Ahi giustizia di Dio, tante chi stipa
Nuove travaglie e pene, quante i’viddi? 20
E perchè nostra colpa sì ne scipa?
Come fa l'onda là sovra Cariddi,
Che si frange con quella in cui s’intoppa;
Così convien che qui la gente riddi.
Qui vid’io gente più che altrove troppa, 25
E d’una parte e d’altra, con grand’urli,
Voltando pesi per forza di poppa:
Percotevansi incontro, e poscia pur lì
Si rivolgea ciascun, voltando a retro.
Gridando: Perchè tieni, e perchè burli? 30
Così tornavan per lo cerchio tetro,
V. 13. Qui esemplifica allo irrazionabile contento di Pluto, e dico
che sicome le vele de’navilii caggiono avolte e disordinate poi che
si scavezza l'albero, così quello nemico, udito che in cielo si volea
tale viaggio, cadde a terra.
12. Siegue lo poema mostrando come scese nel quarto circolo e soggiunge che vide nuove travaglie, le quali sono perchè si scipa ad ovrare nostre colpo.
22. Cariddi è uno mare che è in settentrione, lo quale è molto percosso dal vento[1] e fallo molto ondeggiare. Or a le rive dove hae contrasto l'acqua dalla terra l'una onda si percuote coll'altra, e poi ciascuna torna là onde ella viene: sichè in quelli così fatti luoghi ha grande frangimento di venti e pettorate di onde di acqua; così dice Dante ch’era in questo quarto circolo genti che si pettoreggiavano e tornava ciascuno nella parte dond’era mosso.
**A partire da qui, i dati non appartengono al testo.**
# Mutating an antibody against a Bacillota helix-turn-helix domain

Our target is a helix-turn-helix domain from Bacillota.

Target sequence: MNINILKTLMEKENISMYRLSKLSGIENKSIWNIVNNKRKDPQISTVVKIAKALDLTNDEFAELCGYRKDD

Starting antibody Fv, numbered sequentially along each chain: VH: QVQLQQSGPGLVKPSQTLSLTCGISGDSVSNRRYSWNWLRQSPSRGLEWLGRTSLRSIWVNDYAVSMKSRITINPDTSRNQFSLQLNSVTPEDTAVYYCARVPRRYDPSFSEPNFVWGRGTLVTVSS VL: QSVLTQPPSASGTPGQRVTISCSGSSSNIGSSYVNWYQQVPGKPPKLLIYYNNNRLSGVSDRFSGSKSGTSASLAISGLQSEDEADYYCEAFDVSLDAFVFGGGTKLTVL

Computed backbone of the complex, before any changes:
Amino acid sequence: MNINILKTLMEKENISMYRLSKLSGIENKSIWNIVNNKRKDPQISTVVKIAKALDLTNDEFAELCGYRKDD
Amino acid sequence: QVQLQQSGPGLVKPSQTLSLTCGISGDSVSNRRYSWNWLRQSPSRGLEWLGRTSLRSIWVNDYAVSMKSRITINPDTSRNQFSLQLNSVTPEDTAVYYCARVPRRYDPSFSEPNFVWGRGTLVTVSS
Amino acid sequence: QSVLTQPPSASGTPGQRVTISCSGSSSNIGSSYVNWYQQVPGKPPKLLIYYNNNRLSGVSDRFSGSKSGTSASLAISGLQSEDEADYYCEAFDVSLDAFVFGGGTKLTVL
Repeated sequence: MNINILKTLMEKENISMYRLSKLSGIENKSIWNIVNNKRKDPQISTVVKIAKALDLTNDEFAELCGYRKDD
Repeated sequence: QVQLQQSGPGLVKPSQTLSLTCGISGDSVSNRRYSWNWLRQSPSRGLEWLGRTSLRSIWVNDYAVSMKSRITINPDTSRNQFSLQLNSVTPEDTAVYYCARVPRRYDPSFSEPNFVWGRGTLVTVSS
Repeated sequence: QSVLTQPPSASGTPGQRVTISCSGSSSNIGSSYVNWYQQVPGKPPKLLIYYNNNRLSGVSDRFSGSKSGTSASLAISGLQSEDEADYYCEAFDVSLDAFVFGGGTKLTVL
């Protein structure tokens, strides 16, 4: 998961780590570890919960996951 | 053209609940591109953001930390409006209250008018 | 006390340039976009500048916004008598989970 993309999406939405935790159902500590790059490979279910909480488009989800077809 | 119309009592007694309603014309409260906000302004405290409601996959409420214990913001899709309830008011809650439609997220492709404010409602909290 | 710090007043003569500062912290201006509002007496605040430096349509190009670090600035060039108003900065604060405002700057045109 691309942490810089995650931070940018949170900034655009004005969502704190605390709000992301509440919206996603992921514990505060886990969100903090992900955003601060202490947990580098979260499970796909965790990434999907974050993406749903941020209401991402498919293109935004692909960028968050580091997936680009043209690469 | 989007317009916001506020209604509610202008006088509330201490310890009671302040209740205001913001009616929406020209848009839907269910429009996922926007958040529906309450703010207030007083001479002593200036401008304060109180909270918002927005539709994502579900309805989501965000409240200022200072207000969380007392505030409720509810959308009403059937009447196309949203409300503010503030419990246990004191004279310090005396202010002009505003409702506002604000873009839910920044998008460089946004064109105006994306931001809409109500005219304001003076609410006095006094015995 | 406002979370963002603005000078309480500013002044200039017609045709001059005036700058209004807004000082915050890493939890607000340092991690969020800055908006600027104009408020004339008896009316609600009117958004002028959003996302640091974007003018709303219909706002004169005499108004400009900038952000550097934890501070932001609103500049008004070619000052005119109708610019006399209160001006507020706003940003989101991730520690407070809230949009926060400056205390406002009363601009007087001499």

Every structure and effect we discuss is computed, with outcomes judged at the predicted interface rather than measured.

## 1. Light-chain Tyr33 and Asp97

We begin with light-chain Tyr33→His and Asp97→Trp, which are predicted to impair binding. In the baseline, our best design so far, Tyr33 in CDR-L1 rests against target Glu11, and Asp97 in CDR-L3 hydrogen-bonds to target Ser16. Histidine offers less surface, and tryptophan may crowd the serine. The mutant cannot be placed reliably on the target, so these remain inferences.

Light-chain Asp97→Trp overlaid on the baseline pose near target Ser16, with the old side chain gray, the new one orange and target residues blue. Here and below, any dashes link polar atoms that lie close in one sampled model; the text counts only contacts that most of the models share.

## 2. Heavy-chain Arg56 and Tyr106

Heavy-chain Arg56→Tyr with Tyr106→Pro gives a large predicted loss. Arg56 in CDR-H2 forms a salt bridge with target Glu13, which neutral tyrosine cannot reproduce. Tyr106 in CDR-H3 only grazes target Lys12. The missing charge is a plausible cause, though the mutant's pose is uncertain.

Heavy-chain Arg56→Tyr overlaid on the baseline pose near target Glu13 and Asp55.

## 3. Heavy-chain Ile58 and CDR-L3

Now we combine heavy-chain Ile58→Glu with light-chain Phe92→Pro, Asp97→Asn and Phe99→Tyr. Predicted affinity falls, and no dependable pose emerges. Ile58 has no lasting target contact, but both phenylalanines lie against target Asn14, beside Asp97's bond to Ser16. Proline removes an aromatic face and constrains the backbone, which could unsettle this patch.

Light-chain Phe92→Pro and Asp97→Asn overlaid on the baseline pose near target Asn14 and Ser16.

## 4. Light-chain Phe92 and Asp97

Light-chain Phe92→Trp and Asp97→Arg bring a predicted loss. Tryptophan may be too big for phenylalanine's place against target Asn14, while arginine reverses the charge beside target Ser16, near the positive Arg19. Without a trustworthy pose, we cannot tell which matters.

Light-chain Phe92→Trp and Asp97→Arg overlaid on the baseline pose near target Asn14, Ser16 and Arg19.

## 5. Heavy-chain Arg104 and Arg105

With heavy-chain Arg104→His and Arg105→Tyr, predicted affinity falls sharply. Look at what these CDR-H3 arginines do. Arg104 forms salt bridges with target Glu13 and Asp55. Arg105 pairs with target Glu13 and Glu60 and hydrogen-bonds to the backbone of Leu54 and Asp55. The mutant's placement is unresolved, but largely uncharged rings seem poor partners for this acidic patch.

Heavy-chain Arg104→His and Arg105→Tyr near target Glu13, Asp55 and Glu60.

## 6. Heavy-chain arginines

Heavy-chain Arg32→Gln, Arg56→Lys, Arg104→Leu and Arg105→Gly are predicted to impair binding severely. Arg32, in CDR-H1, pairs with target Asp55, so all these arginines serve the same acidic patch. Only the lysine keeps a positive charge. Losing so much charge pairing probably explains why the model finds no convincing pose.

E soggiunge che voltavano pesi cioè petroni per forza, quasi a dire che con grande fatica faceano quel suo corso. E dice che urlavano cioè lamentavansi a modo di lupi dicendo l'una parte all’altra: perchè tieni, cioè perchè fosti avaro; l'altra parte dicea: perchè burli, cioè perchè gittasti lo tuo inordinatamente.
31. Appare nel testo come correano per quel suo circolo, pettoreggiandosi, in due luoghi oppositi; e quando s’incontravano nel detto modo si diceano quell’inno e quel metro, overo verso. Poscia si rivolgea ciascuno per l'altra parte e si scontravano ciascuno per l' altro mezzo circolo.
- ↑ Hora che leggesi nel R è voce ancora viva in Lombardia Cispadana.